§ **YOUR OBJECTIVE**:
Output a character-exact copy of the data, images removed.

§ **DATA TO EXAMINE**:
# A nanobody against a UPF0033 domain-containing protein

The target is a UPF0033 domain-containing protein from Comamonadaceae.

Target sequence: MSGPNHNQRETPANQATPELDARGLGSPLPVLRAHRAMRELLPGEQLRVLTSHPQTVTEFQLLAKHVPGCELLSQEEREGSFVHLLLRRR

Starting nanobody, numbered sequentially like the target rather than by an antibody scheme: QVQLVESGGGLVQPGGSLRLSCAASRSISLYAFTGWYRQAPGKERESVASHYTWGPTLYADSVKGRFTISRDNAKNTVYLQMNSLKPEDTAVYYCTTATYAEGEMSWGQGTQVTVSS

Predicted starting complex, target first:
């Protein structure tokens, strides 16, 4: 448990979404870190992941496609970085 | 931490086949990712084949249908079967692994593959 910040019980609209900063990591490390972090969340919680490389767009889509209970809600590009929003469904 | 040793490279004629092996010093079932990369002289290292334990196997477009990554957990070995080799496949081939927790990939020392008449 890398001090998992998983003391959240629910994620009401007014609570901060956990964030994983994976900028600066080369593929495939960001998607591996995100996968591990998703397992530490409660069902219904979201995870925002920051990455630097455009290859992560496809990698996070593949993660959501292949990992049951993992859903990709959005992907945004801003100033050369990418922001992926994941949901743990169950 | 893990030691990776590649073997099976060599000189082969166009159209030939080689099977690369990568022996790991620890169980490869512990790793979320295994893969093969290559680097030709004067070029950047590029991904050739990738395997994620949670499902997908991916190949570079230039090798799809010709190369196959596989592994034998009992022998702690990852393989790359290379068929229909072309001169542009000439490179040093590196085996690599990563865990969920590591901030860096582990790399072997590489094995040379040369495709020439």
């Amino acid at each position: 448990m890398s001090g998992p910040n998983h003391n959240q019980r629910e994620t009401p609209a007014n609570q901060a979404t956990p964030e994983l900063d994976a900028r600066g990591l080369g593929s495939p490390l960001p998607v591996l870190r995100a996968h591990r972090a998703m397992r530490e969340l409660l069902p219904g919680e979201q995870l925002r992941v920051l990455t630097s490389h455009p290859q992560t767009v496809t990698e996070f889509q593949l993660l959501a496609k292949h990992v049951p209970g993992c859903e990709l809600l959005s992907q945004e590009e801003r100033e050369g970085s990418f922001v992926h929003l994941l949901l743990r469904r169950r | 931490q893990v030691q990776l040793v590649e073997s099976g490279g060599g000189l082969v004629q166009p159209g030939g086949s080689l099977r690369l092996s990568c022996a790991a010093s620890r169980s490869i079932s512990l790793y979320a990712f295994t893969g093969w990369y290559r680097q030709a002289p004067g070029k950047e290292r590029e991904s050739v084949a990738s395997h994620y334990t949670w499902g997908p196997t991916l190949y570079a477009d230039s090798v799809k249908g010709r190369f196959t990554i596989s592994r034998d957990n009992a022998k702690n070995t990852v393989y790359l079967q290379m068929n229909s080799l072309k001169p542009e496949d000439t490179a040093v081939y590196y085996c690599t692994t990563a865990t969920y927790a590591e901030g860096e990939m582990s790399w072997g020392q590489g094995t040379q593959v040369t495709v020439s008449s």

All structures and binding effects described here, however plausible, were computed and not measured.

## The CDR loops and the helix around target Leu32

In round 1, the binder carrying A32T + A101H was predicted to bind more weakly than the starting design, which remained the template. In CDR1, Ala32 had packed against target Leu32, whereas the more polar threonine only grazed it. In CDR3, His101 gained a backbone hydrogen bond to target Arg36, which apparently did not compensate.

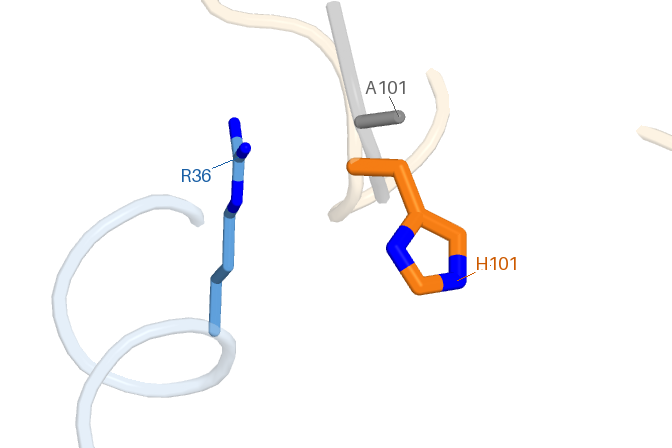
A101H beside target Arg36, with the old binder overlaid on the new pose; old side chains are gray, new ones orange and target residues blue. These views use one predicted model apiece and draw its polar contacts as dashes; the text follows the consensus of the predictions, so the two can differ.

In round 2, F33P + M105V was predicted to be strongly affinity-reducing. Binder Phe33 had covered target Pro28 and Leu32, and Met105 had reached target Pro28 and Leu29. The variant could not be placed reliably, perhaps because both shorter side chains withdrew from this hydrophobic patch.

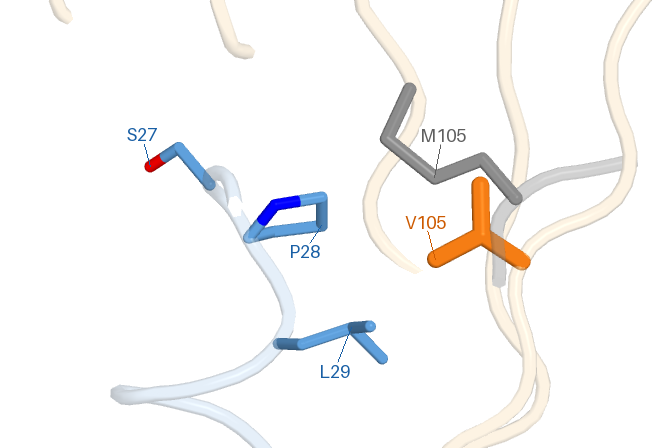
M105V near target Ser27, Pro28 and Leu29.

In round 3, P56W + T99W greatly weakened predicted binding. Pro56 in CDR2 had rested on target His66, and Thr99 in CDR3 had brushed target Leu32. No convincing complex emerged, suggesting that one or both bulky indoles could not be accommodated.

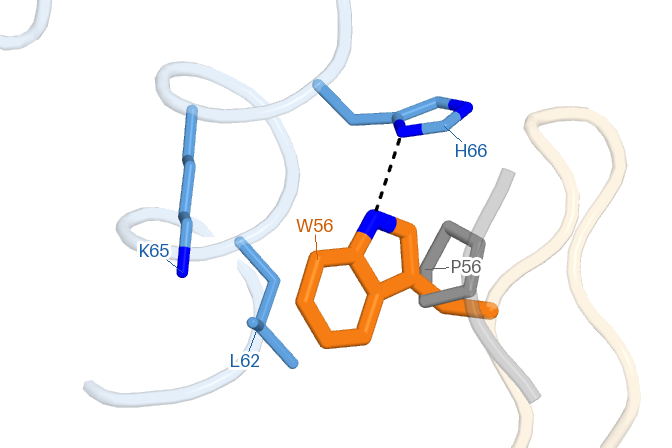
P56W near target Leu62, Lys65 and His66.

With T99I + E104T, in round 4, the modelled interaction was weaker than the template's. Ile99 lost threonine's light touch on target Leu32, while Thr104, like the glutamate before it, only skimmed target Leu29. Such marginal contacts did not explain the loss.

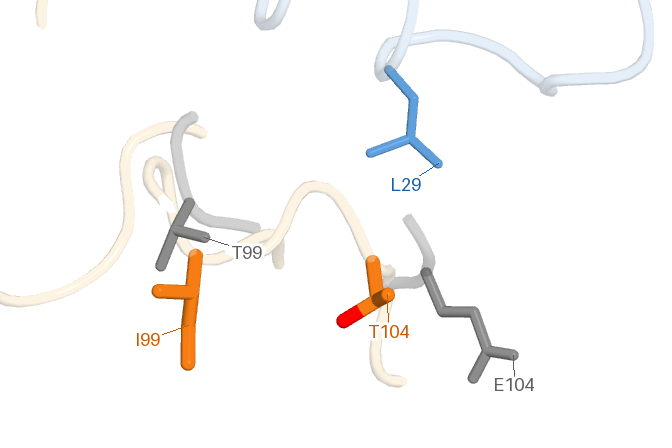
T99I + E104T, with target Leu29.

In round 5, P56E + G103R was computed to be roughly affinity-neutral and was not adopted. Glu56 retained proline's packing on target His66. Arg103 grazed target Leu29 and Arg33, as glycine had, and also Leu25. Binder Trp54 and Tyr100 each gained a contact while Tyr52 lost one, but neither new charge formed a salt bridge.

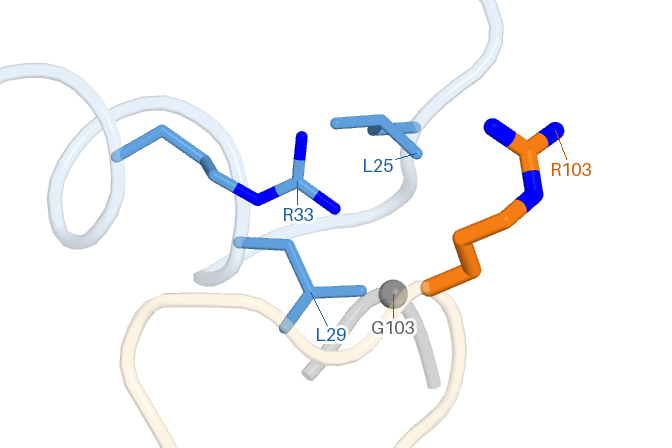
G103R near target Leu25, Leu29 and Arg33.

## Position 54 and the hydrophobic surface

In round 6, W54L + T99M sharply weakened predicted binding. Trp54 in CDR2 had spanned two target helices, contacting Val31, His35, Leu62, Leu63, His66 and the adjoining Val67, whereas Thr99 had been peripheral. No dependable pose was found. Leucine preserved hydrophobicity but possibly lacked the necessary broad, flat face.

§ **RESPONSE BELOW**:
# A nanobody against a UPF0033 domain-containing protein

The target is a UPF0033 domain-containing protein from Comamonadaceae.

Target sequence: MSGPNHNQRETPANQATPELDARGLGSPLPVLRAHRAMRELLPGEQLRVLTSHPQTVTEFQLLAKHVPGCELLSQEEREGSFVHLLLRRR

Starting nanobody, numbered sequentially like the target rather than by an antibody scheme: QVQLVESGGGLVQPGGSLRLSCAASRSISLYAFTGWYRQAPGKERESVASHYTWGPTLYADSVKGRFTISRDNAKNTVYLQMNSLKPEDTAVYYCTTATYAEGEMSWGQGTQVTVSS

Predicted starting complex, target first:
């Protein structure tokens, strides 16, 4: 448990979404870190992941496609970085 | 931490086949990712084949249908079967692994593959 910040019980609209900063990591490390972090969340919680490389767009889509209970809600590009929003469904 | 040793490279004629092996010093079932990369002289290292334990196997477009990554957990070995080799496949081939927790990939020392008449 890398001090998992998983003391959240629910994620009401007014609570901060956990964030994983994976900028600066080369593929495939960001998607591996995100996968591990998703397992530490409660069902219904979201995870925002920051990455630097455009290859992560496809990698996070593949993660959501292949990992049951993992859903990709959005992907945004801003100033050369990418922001992926994941949901743990169950 | 893990030691990776590649073997099976060599000189082969166009159209030939080689099977690369990568022996790991620890169980490869512990790793979320295994893969093969290559680097030709004067070029950047590029991904050739990738395997994620949670499902997908991916190949570079230039090798799809010709190369196959596989592994034998009992022998702690990852393989790359290379068929229909072309001169542009000439490179040093590196085996690599990563865990969920590591901030860096582990790399072997590489094995040379040369495709020439």
């Amino acid at each position: 448990m890398s001090g998992p910040n998983h003391n959240q019980r629910e994620t009401p609209a007014n609570q901060a979404t956990p964030e994983l900063d994976a900028r600066g990591l080369g593929s495939p490390l960001p998607v591996l870190r995100a996968h591990r972090a998703m397992r530490e969340l409660l069902p219904g919680e979201q995870l925002r992941v920051l990455t630097s490389h455009p290859q992560t767009v496809t990698e996070f889509q593949l993660l959501a496609k292949h990992v049951p209970g993992c859903e990709l809600l959005s992907q945004e590009e801003r100033e050369g970085s990418f922001v992926h929003l994941l949901l743990r469904r169950r | 931490q893990v030691q990776l040793v590649e073997s099976g490279g060599g000189l082969v004629q166009p159209g030939g086949s080689l099977r690369l092996s990568c022996a790991a010093s620890r169980s490869i079932s512990l790793y979320a990712f295994t893969g093969w990369y290559r680097q030709a002289p004067g070029k950047e290292r590029e991904s050739v084949a990738s395997h994620y334990t949670w499902g997908p196997t991916l190949y570079a477009d230039s090798v799809k249908g010709r190369f196959t990554i596989s592994r034998d957990n009992a022998k702690n070995t990852v393989y790359l079967q290379m068929n229909s080799l072309k001169p542009e496949d000439t490179a040093v081939y590196y085996c690599t692994t990563a865990t969920y927790a590591e901030g860096e990939m582990s790399w072997g020392q590489g094995t040379q593959v040369t495709v020439s008449s």

All structures and binding effects described here, however plausible, were computed and not measured.

## The CDR loops and the helix around target Leu32

In round 1, the binder carrying A32T + A101H was predicted to bind more weakly than the starting design, which remained the template. In CDR1, Ala32 had packed against target Leu32, whereas the more polar threonine only grazed it. In CDR3, His101 gained a backbone hydrogen bond to target Arg36, which apparently did not compensate.

A101H beside target Arg36, with the old binder overlaid on the new pose; old side chains are gray, new ones orange and target residues blue. These views use one predicted model apiece and draw its polar contacts as dashes; the text follows the consensus of the predictions, so the two can differ.

In round 2, F33P + M105V was predicted to be strongly affinity-reducing. Binder Phe33 had covered target Pro28 and Leu32, and Met105 had reached target Pro28 and Leu29. The variant could not be placed reliably, perhaps because both shorter side chains withdrew from this hydrophobic patch.

M105V near target Ser27, Pro28 and Leu29.

In round 3, P56W + T99W greatly weakened predicted binding. Pro56 in CDR2 had rested on target His66, and Thr99 in CDR3 had brushed target Leu32. No convincing complex emerged, suggesting that one or both bulky indoles could not be accommodated.

P56W near target Leu62, Lys65 and His66.

With T99I + E104T, in round 4, the modelled interaction was weaker than the template's. Ile99 lost threonine's light touch on target Leu32, while Thr104, like the glutamate before it, only skimmed target Leu29. Such marginal contacts did not explain the loss.

T99I + E104T, with target Leu29.

In round 5, P56E + G103R was computed to be roughly affinity-neutral and was not adopted. Glu56 retained proline's packing on target His66. Arg103 grazed target Leu29 and Arg33, as glycine had, and also Leu25. Binder Trp54 and Tyr100 each gained a contact while Tyr52 lost one, but neither new charge formed a salt bridge.

G103R near target Leu25, Leu29 and Arg33.

## Position 54 and the hydrophobic surface

In round 6, W54L + T99M sharply weakened predicted binding. Trp54 in CDR2 had spanned two target helices, contacting Val31, His35, Leu62, Leu63, His66 and the adjoining Val67, whereas Thr99 had been peripheral. No dependable pose was found. Leucine preserved hydrophobicity but possibly lacked the necessary broad, flat face.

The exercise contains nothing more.